Une citation de :Cynthia Wesley-Esquimaux

Peu de chercheurs autochtones

Jusqu’en 1961, la Loi sur les Indiens enlevait automatiquement le statut d’Indien aux Autochtones poursuivant des études universitaires.

Beaucoup des miens ne sont pas allés à l’université parce qu'ils avaient peur de perdre leur statut.
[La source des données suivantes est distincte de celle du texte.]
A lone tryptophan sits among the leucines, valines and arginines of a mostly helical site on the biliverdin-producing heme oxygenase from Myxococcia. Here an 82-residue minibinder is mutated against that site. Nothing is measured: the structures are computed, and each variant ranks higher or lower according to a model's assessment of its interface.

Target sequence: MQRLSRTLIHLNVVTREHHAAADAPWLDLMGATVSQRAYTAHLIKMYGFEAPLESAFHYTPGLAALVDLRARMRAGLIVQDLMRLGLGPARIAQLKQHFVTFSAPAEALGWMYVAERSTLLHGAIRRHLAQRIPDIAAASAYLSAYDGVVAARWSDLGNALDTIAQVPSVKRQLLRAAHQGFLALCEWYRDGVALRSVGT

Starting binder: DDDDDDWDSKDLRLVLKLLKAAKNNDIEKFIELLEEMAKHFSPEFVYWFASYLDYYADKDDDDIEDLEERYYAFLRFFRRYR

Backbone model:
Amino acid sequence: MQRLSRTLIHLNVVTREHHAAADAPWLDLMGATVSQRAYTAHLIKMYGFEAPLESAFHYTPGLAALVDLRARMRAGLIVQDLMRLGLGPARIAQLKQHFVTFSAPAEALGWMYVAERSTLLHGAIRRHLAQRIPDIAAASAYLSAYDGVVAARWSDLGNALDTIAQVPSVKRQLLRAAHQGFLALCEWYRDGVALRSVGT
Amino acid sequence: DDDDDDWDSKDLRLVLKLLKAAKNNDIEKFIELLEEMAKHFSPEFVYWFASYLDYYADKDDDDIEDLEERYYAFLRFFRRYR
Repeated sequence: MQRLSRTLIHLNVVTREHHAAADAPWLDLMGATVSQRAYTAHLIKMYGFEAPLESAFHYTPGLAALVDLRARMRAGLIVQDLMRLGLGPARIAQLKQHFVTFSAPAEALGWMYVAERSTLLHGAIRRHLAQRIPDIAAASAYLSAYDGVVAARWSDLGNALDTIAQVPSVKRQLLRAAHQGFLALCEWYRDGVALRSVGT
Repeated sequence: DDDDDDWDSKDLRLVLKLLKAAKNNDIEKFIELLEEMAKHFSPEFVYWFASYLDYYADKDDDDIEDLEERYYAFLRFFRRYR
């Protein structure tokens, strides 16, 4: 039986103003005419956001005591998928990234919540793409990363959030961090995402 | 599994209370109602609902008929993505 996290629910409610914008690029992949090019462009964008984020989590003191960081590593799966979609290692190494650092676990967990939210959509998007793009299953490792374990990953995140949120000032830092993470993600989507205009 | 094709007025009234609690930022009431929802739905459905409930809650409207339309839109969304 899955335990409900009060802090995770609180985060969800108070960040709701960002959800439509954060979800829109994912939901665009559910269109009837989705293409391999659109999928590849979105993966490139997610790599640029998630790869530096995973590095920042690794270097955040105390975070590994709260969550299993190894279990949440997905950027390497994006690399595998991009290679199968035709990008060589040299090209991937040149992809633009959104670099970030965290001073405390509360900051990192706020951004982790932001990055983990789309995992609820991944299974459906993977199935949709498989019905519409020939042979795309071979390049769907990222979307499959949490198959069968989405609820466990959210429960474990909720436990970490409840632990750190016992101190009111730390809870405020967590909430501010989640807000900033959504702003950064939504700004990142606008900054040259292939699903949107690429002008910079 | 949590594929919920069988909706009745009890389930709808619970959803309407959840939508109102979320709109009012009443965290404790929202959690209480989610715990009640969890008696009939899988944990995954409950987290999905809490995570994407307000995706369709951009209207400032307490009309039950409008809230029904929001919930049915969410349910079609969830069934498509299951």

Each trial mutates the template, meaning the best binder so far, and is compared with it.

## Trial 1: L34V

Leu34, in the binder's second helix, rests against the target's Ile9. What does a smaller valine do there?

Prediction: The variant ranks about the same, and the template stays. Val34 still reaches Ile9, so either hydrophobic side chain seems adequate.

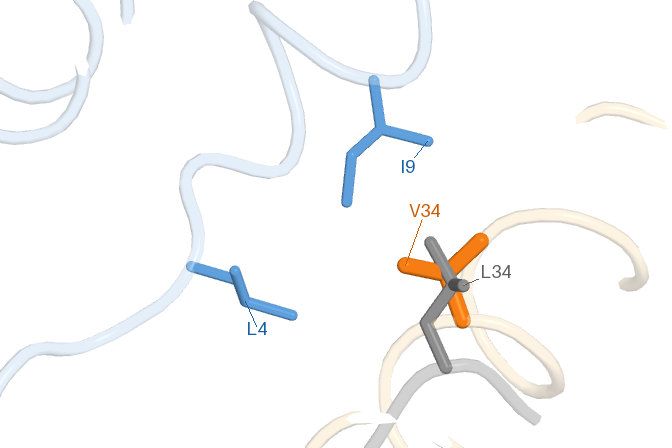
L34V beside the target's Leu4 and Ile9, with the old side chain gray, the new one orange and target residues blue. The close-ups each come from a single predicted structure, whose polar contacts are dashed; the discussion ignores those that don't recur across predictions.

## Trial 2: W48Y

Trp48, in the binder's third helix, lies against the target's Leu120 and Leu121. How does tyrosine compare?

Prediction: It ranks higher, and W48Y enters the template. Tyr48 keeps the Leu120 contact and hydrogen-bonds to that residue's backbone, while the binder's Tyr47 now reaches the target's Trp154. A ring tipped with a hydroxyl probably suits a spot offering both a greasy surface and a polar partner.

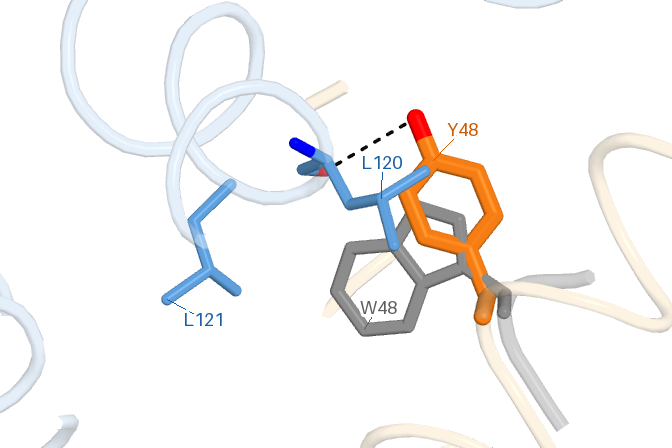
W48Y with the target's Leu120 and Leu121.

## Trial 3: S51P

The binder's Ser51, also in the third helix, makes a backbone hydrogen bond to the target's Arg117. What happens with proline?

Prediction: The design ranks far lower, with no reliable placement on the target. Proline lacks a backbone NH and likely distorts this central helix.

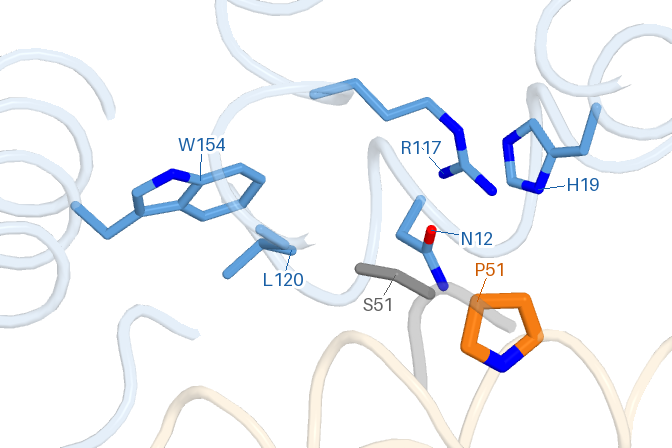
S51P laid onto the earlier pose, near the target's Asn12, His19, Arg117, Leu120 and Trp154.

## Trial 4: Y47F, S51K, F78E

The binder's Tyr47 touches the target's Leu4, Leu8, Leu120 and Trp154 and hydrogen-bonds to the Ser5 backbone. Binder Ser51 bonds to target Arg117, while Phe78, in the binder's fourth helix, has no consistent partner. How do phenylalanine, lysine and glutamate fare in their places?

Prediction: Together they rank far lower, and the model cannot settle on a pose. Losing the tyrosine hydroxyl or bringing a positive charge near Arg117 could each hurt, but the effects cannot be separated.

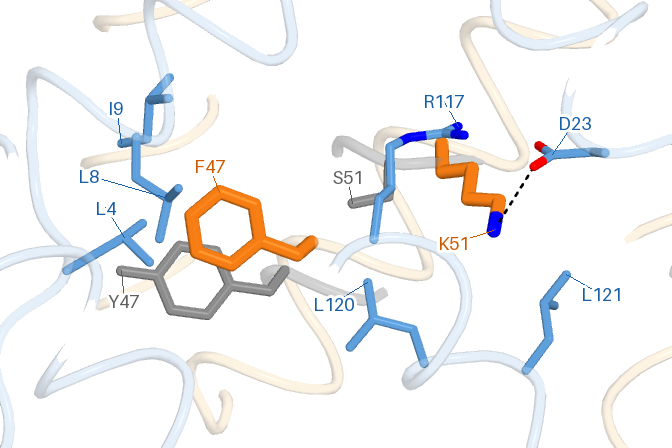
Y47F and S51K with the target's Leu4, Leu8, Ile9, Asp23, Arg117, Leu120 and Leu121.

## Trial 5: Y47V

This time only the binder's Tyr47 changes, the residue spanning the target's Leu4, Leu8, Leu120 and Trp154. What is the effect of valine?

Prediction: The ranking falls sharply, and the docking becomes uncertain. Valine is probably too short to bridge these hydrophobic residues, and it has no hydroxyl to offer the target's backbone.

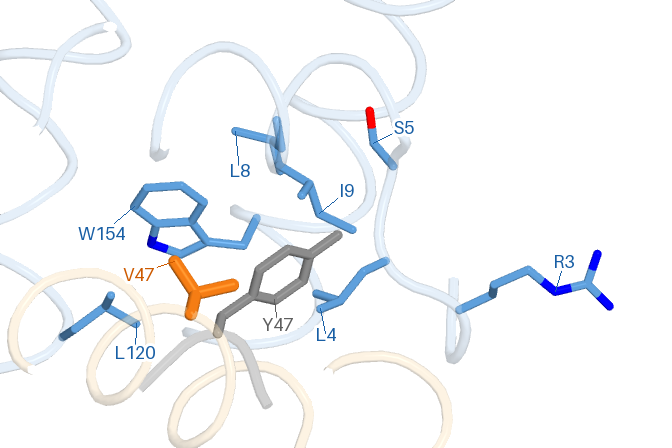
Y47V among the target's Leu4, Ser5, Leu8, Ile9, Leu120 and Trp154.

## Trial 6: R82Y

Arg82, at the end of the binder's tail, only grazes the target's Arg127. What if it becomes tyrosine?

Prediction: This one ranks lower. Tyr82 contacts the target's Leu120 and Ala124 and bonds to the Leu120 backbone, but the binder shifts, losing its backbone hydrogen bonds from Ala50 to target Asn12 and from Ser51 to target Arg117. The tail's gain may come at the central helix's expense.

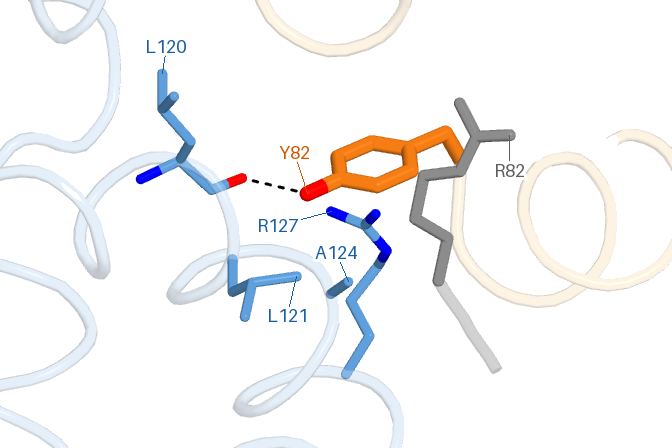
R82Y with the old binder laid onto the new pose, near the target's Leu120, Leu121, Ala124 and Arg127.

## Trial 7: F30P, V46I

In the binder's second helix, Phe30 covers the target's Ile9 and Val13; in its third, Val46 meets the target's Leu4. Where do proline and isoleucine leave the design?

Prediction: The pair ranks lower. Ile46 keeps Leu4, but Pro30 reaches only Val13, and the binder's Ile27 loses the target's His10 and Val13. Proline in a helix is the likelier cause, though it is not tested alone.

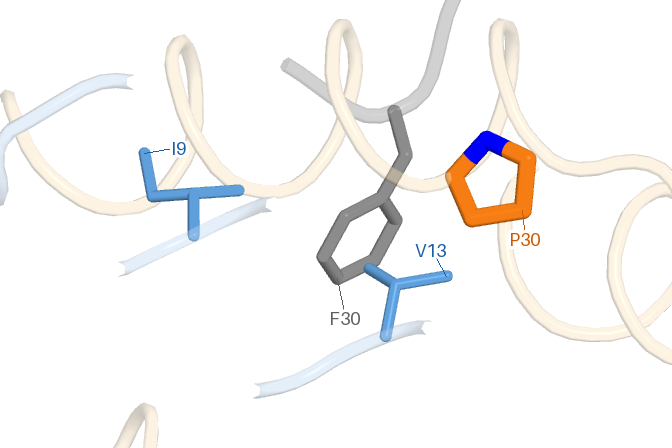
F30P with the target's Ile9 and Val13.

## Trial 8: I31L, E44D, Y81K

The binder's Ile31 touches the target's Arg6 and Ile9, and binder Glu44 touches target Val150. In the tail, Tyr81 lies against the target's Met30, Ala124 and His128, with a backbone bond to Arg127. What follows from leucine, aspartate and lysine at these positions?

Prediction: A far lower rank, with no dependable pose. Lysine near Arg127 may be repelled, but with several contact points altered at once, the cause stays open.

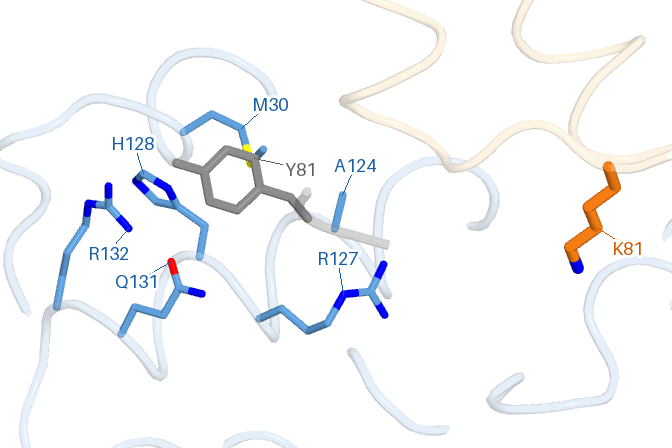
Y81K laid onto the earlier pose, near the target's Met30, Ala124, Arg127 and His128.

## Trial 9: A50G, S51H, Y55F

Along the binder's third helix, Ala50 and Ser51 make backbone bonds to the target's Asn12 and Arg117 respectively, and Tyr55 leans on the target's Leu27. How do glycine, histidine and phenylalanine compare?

Ce n'est qu'il y a 20 ou 30 ans que plusieurs de mes pairs ont commencé à aller à l'université pour écrire et s'informer, relate l'aînée Shirley Williams.

L’accès à l’éducation supérieure, et donc à un statut de chercheur, reste un défi pour de nombreux jeunes membres des Premières Nations, note toutefois Cynthia Wesley-Esquimaux.

10 % des Autochtones au Canada détiennent un diplôme universitaire, comparativement à 28,5 % de la population générale, selon le dernier recensement de Statistique Canada.

Une peinture montrant des visages autochtones.

La peinture « Our Ancestors are Teachers », de Jerry Whitehead et Kevin Pee-Ace, située dans la bibliothèque de l’Université de la Saskatchewan

Photo : Photo fournie / Jo Anni Joncas

Dans ces conditions, la chercheuse Karla Jessen Williamson constate et regrette qu'aujourd'hui encore, les recherches se font généralement avec des non-Autochtones qui examinent les Autochtones d'une manière ou d'une autre.

J'ai vu tellement de non-Autochtones faire des recherches sur le suicide des Inuit. Ils utilisent différents types de théories provenant du monde universitaire et, pour moi, c'est une banalisation de ces personnes qui s'enlèvent la vie. Il y a très, très peu de ces personnes qui participent à l'élaboration de solutions, déplore la chercheuse inuk.

La recherche sur les Autochtones doit être faite par les peuples autochtones pour nourrir l'autodétermination autochtone et apporter des solutions.

Une citation de :Karla Jessen Williamson, chercheuse et professeure adjointe au Département de fondations éducatives à l’Université de la Saskatchewan

Manque de recherches en langues autochtones

Karla Jessen Williamson affirme faire partie des rares Autochtones qui publient dans leur langue native au Canada.

La plupart des recherches sont publiées et effectuées dans les langues officielles du Canada, par exemple l'anglais ou le français. Des traductions sont effectuées ici et là, mais pas dans leur intégralité. Et c'est au bon vouloir du chercheur de publier quoi que ce soit dans sa langue autochtone, poursuit Karla Jessen Williamson.

Elle pointe toutefois des exemples autour du globe qui pourraient servir d’inspiration en matière de recherche autochtone au Canada.

Les Maoris, en Nouvelle-Zélande, ont revitalisé leur langue à travers le système scolaire dans les années 1970 et maintenant il y a des universités qui utilisent le maori comme langue et ils vont pouvoir produire de nouvelles connaissances en grande quantité dans leur propre langue. C’est la même chose pour les Samis, dans les pays scandinaves. J'ai hâte de voir les résultats, s'enthousiasme la professeure Jessen Williamson.

Même si beaucoup de travail reste à faire pour que la recherche autochtone par les Autochtones continue à se développer, Cynthia Wesley-Esquimaux est convaincue que le travail de ses pairs nous mène dans la bonne direction.